As I laid in bed that night, comfy, dry, warm, stomach full and satisfied, I thought again about these men, knowing that there were many more like them around this planet who were and are in the same or similar states.  They have nothing while so many of us have everything that we need and more and yet, they appeared happier than a lot of those whom I had passed or had passed me by that day.

What makes that difference?

Why is it that a lot of us who have seemingly everything, can’t find a way to be happy while others, who have nothing and live miserable lives by comparison, can still find happiness?

Is it that they don’t know what it’s like to live any differently so they don’t know what they’re missing?  Or, is it that they’ve found something that all of the material possessions and comforts in the world cannot bring us?

Could a lack of materialism and comfort cause us to find a spiritual source of contentment that we lose when we have so much to distract us from spirit?  Are we causing ourselves to be unhappy by losing sight of what’s really important as we strive to have more and more material acquisitions, bigger houses, better cars, climb the corporate ladders, strive for more lavish vacations, become swallowed up by technology and forgetting the value of simple laughter and friendship?

Are we slowly losing the art of being human?

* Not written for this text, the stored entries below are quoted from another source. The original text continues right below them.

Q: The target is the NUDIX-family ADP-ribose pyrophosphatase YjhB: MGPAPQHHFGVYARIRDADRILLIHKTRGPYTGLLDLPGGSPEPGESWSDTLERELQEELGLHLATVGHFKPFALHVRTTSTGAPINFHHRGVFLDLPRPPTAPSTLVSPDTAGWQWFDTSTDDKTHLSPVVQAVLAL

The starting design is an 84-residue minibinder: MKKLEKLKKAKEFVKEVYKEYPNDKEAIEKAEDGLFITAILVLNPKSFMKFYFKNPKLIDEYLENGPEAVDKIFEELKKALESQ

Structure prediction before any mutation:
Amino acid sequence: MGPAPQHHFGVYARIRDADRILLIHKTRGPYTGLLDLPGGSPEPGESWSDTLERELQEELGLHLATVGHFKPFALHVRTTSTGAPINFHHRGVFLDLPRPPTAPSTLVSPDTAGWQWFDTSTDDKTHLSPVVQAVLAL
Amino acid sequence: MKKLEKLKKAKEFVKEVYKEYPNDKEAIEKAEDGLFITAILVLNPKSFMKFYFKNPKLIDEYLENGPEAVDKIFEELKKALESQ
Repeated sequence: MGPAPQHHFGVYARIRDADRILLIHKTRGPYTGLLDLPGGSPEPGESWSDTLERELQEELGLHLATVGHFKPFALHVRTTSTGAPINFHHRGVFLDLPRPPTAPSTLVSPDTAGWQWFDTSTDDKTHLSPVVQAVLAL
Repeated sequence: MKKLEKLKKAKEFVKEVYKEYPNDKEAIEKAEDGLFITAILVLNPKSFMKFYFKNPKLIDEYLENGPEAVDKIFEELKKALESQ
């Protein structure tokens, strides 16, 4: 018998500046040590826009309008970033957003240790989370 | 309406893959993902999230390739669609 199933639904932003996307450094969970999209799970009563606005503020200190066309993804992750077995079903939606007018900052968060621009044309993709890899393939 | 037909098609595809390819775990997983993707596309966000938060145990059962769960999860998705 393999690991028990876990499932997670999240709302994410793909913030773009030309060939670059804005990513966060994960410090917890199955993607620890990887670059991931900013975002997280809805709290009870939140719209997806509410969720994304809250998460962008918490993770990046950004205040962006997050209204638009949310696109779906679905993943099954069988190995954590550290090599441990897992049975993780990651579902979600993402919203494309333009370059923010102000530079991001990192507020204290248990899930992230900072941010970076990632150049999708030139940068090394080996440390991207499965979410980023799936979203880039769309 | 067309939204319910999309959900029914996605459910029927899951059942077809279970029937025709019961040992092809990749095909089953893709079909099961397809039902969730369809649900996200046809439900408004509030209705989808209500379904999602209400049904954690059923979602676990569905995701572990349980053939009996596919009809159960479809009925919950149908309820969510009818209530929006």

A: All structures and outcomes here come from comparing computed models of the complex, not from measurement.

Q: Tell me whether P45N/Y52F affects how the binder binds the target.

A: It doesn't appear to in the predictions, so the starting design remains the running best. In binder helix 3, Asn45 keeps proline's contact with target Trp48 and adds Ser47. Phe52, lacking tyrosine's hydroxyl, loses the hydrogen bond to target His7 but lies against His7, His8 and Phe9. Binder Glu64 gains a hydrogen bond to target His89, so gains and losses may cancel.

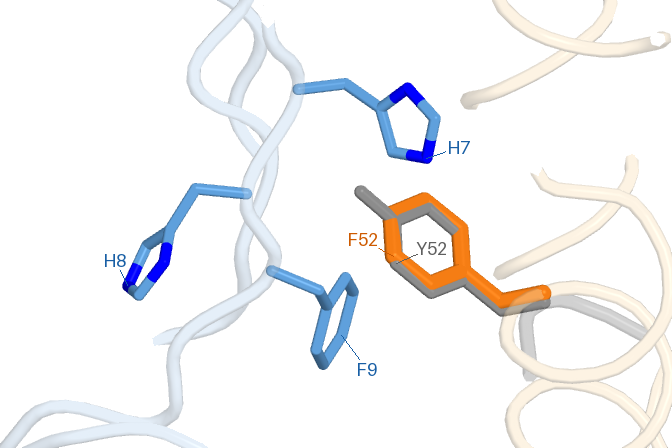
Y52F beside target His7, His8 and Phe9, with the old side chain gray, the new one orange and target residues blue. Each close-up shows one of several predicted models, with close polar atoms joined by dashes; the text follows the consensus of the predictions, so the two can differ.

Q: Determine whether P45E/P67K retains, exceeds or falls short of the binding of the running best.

Have we gone so far from our spiritual selves that we are moving further away from the ability to find happiness?

I drifted off to sleep that night with those questions running through my mind and I am still thinking but, that’s another blog entry for another day as I also continue to ask myself whether we should be questioning the saying, “there but, for the Grace of God go I” for it may be that we need to ask ourselves, “there, with the Grace of God, go they for they can teach us what we have lost”.